Stored items from a collection
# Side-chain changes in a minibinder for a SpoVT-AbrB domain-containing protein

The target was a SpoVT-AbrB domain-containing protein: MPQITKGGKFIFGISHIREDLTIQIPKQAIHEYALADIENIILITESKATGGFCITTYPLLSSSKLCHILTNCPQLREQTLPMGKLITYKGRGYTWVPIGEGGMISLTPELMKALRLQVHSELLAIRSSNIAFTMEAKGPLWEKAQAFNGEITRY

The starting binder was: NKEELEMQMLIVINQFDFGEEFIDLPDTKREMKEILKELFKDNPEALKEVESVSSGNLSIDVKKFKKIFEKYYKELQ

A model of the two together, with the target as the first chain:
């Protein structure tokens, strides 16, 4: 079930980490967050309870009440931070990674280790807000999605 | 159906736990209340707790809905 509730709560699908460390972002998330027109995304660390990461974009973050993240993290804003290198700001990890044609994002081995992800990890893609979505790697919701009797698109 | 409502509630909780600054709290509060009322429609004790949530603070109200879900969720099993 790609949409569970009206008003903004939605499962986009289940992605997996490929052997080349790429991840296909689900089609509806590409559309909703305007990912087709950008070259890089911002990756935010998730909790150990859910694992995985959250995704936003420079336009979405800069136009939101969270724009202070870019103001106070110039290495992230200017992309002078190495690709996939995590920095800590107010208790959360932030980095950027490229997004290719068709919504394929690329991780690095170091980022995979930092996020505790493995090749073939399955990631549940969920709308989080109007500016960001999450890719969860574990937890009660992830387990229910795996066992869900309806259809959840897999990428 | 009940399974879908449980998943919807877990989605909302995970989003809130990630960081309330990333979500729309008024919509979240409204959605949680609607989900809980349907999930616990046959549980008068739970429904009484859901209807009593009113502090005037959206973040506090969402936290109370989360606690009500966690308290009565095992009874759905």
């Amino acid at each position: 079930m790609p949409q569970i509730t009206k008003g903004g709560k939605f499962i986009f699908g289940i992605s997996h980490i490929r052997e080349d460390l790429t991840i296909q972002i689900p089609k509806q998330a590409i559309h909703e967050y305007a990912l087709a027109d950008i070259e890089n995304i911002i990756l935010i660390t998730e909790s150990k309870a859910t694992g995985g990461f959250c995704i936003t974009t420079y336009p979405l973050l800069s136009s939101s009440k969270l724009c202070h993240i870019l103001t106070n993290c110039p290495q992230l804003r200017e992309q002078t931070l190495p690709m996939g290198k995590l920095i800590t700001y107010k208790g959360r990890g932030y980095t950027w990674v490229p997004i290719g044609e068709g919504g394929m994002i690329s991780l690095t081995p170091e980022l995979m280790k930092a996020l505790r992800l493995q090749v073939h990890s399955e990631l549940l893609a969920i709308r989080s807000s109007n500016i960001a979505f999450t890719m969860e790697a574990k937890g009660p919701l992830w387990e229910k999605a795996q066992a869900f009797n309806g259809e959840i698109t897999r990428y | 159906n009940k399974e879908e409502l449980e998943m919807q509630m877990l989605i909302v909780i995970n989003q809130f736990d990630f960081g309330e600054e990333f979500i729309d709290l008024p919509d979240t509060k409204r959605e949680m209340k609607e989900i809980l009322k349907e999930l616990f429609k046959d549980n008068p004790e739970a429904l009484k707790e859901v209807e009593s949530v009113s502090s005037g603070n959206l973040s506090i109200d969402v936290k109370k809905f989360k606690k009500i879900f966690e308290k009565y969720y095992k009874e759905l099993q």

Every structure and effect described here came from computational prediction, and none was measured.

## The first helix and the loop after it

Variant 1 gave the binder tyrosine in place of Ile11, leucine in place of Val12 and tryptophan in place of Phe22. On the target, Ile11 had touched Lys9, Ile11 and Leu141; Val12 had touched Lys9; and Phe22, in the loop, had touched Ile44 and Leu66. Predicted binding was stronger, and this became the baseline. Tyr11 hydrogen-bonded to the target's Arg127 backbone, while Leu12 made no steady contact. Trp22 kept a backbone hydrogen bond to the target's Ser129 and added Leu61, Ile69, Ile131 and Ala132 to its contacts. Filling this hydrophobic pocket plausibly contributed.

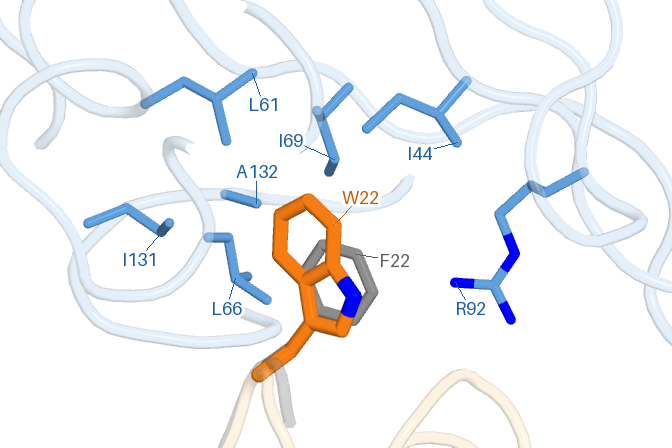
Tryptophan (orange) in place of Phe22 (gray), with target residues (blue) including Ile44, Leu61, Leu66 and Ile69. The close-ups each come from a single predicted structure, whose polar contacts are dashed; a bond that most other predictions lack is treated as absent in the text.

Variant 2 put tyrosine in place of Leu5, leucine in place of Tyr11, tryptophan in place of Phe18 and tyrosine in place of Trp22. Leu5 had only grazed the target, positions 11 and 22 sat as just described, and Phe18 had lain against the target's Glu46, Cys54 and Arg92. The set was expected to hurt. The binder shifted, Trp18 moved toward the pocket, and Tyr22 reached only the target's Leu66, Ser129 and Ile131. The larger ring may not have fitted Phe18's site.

▶ DESCRIPTION OF THE TASK: Verbatim reproduction of every entry is needed, with the images left out.

▶ EXERCISE OUTPUT:
# Side-chain changes in a minibinder for a SpoVT-AbrB domain-containing protein

The target was a SpoVT-AbrB domain-containing protein: MPQITKGGKFIFGISHIREDLTIQIPKQAIHEYALADIENIILITESKATGGFCITTYPLLSSSKLCHILTNCPQLREQTLPMGKLITYKGRGYTWVPIGEGGMISLTPELMKALRLQVHSELLAIRSSNIAFTMEAKGPLWEKAQAFNGEITRY

The starting binder was: NKEELEMQMLIVINQFDFGEEFIDLPDTKREMKEILKELFKDNPEALKEVESVSSGNLSIDVKKFKKIFEKYYKELQ

A model of the two together, with the target as the first chain:
């Protein structure tokens, strides 16, 4: 079930980490967050309870009440931070990674280790807000999605 | 159906736990209340707790809905 509730709560699908460390972002998330027109995304660390990461974009973050993240993290804003290198700001990890044609994002081995992800990890893609979505790697919701009797698109 | 409502509630909780600054709290509060009322429609004790949530603070109200879900969720099993 790609949409569970009206008003903004939605499962986009289940992605997996490929052997080349790429991840296909689900089609509806590409559309909703305007990912087709950008070259890089911002990756935010998730909790150990859910694992995985959250995704936003420079336009979405800069136009939101969270724009202070870019103001106070110039290495992230200017992309002078190495690709996939995590920095800590107010208790959360932030980095950027490229997004290719068709919504394929690329991780690095170091980022995979930092996020505790493995090749073939399955990631549940969920709308989080109007500016960001999450890719969860574990937890009660992830387990229910795996066992869900309806259809959840897999990428 | 009940399974879908449980998943919807877990989605909302995970989003809130990630960081309330990333979500729309008024919509979240409204959605949680609607989900809980349907999930616990046959549980008068739970429904009484859901209807009593009113502090005037959206973040506090969402936290109370989360606690009500966690308290009565095992009874759905």
């Amino acid at each position: 079930m790609p949409q569970i509730t009206k008003g903004g709560k939605f499962i986009f699908g289940i992605s997996h980490i490929r052997e080349d460390l790429t991840i296909q972002i689900p089609k509806q998330a590409i559309h909703e967050y305007a990912l087709a027109d950008i070259e890089n995304i911002i990756l935010i660390t998730e909790s150990k309870a859910t694992g995985g990461f959250c995704i936003t974009t420079y336009p979405l973050l800069s136009s939101s009440k969270l724009c202070h993240i870019l103001t106070n993290c110039p290495q992230l804003r200017e992309q002078t931070l190495p690709m996939g290198k995590l920095i800590t700001y107010k208790g959360r990890g932030y980095t950027w990674v490229p997004i290719g044609e068709g919504g394929m994002i690329s991780l690095t081995p170091e980022l995979m280790k930092a996020l505790r992800l493995q090749v073939h990890s399955e990631l549940l893609a969920i709308r989080s807000s109007n500016i960001a979505f999450t890719m969860e790697a574990k937890g009660p919701l992830w387990e229910k999605a795996q066992a869900f009797n309806g259809e959840i698109t897999r990428y | 159906n009940k399974e879908e409502l449980e998943m919807q509630m877990l989605i909302v909780i995970n989003q809130f736990d990630f960081g309330e600054e990333f979500i729309d709290l008024p919509d979240t509060k409204r959605e949680m209340k609607e989900i809980l009322k349907e999930l616990f429609k046959d549980n008068p004790e739970a429904l009484k707790e859901v209807e009593s949530v009113s502090s005037g603070n959206l973040s506090i109200d969402v936290k109370k809905f989360k606690k009500i879900f966690e308290k009565y969720y095992k009874e759905l099993q």

Every structure and effect described here came from computational prediction, and none was measured.

## The first helix and the loop after it

Variant 1 gave the binder tyrosine in place of Ile11, leucine in place of Val12 and tryptophan in place of Phe22. On the target, Ile11 had touched Lys9, Ile11 and Leu141; Val12 had touched Lys9; and Phe22, in the loop, had touched Ile44 and Leu66. Predicted binding was stronger, and this became the baseline. Tyr11 hydrogen-bonded to the target's Arg127 backbone, while Leu12 made no steady contact. Trp22 kept a backbone hydrogen bond to the target's Ser129 and added Leu61, Ile69, Ile131 and Ala132 to its contacts. Filling this hydrophobic pocket plausibly contributed.

Tryptophan (orange) in place of Phe22 (gray), with target residues (blue) including Ile44, Leu61, Leu66 and Ile69. The close-ups each come from a single predicted structure, whose polar contacts are dashed; a bond that most other predictions lack is treated as absent in the text.

Variant 2 put tyrosine in place of Leu5, leucine in place of Tyr11, tryptophan in place of Phe18 and tyrosine in place of Trp22. Leu5 had only grazed the target, positions 11 and 22 sat as just described, and Phe18 had lain against the target's Glu46, Cys54 and Arg92. The set was expected to hurt. The binder shifted, Trp18 moved toward the pocket, and Tyr22 reached only the target's Leu66, Ser129 and Ile131. The larger ring may not have fitted Phe18's site.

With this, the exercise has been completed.